:: RECORDS FOR THE EXERCISE ::

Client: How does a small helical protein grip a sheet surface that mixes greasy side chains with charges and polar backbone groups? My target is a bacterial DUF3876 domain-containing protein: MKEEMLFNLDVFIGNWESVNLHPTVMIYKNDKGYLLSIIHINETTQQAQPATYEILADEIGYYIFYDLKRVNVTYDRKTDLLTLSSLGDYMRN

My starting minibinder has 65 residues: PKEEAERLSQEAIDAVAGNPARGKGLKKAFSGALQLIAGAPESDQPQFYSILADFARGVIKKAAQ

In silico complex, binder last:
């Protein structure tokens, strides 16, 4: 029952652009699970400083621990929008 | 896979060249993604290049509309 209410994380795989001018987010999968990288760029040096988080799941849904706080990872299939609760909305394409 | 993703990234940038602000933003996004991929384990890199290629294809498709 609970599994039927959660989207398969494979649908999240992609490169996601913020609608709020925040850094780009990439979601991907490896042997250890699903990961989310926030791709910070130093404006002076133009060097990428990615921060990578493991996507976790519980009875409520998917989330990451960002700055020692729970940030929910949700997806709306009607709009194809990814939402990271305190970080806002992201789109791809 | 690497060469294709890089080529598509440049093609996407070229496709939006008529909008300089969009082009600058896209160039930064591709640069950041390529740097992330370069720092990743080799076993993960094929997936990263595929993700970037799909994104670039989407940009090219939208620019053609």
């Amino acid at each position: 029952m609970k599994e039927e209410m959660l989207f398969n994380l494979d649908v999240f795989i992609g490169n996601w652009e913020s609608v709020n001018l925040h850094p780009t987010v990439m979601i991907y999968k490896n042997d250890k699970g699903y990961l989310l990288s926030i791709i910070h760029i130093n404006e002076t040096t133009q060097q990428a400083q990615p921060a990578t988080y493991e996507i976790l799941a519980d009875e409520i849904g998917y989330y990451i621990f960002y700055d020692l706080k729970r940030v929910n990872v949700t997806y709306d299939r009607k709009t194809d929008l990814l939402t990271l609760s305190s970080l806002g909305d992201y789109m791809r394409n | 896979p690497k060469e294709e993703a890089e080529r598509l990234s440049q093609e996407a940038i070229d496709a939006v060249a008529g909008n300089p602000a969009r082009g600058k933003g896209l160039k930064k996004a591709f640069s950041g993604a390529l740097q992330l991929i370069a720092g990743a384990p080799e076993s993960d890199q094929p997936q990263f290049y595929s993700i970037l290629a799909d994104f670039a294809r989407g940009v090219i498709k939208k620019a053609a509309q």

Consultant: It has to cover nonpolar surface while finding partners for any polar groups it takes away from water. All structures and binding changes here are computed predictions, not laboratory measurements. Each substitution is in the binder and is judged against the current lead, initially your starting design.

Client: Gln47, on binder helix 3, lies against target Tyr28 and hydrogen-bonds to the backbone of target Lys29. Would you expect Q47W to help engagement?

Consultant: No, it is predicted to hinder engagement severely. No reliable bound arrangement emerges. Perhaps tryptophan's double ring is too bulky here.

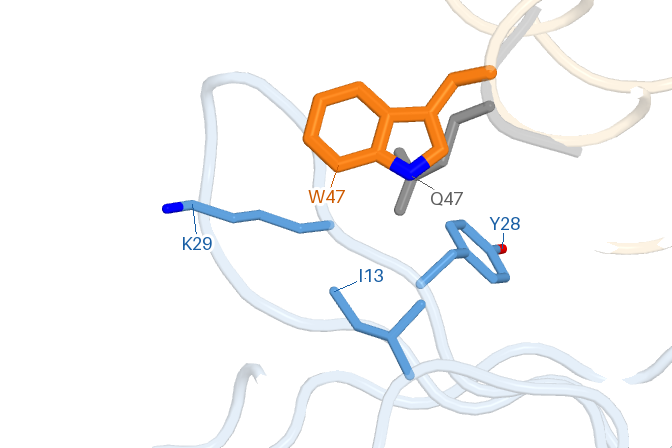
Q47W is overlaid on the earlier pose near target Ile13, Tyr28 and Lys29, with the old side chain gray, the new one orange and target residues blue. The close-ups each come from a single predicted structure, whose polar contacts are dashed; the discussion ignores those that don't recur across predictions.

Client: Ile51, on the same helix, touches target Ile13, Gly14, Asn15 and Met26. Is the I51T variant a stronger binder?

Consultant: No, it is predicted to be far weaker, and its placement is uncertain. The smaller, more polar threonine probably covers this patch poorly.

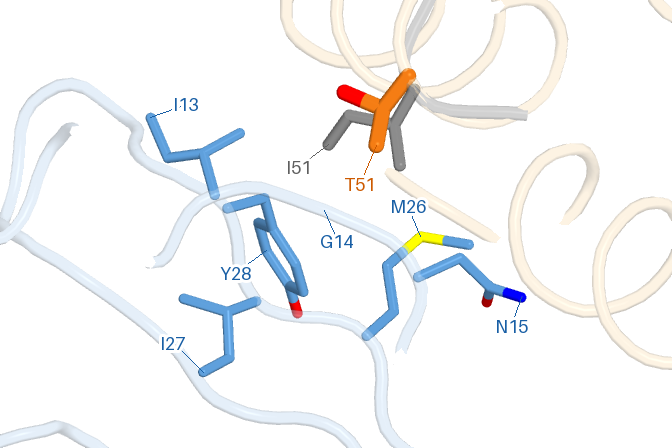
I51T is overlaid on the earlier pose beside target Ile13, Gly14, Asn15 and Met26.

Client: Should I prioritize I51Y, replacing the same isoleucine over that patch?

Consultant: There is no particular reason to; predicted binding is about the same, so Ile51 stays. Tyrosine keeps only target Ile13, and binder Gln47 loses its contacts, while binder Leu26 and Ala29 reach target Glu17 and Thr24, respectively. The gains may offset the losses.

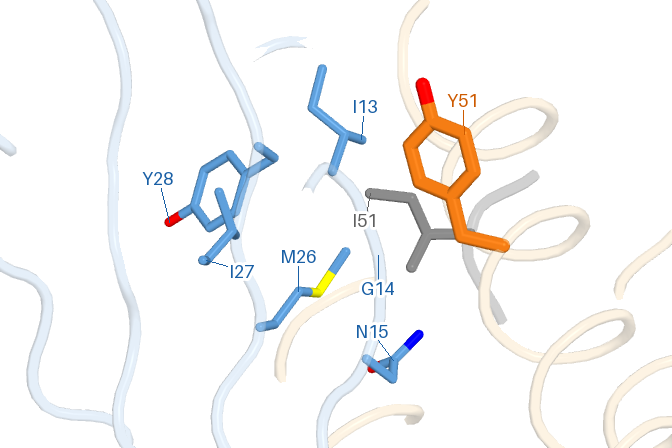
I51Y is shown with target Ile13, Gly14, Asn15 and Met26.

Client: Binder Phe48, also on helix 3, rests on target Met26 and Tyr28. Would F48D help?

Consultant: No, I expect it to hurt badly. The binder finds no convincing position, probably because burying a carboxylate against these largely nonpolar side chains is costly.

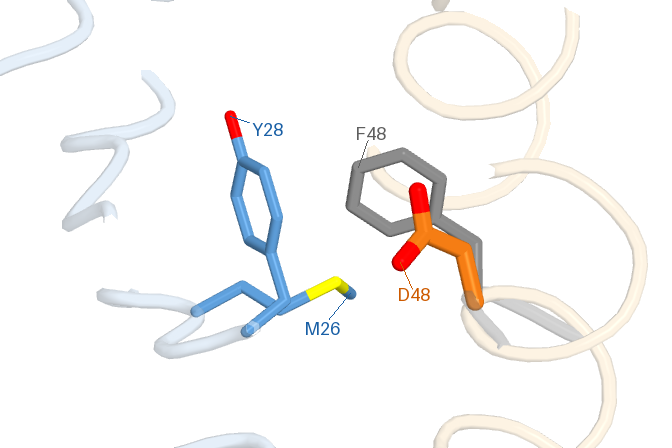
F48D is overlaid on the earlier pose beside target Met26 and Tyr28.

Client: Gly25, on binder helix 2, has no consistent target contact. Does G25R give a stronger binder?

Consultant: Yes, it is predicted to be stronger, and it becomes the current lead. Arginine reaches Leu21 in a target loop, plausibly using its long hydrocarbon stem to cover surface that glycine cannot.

:::

■ **EXERCISE DESCRIPTION**: Copy exactly the part of the material above that opens with the line containing "Consultant: There is" and closes with the line containing "Client: Binder Phe48, also", ends included. Drop the images.

■ **TASK OUTPUT**:
Consultant: There is no particular reason to; predicted binding is about the same, so Ile51 stays. Tyrosine keeps only target Ile13, and binder Gln47 loses its contacts, while binder Leu26 and Ala29 reach target Glu17 and Thr24, respectively. The gains may offset the losses.

I51Y is shown with target Ile13, Gly14, Asn15 and Met26.

Client: Binder Phe48, also on helix 3, rests on target Met26 and Tyr28. Would F48D help?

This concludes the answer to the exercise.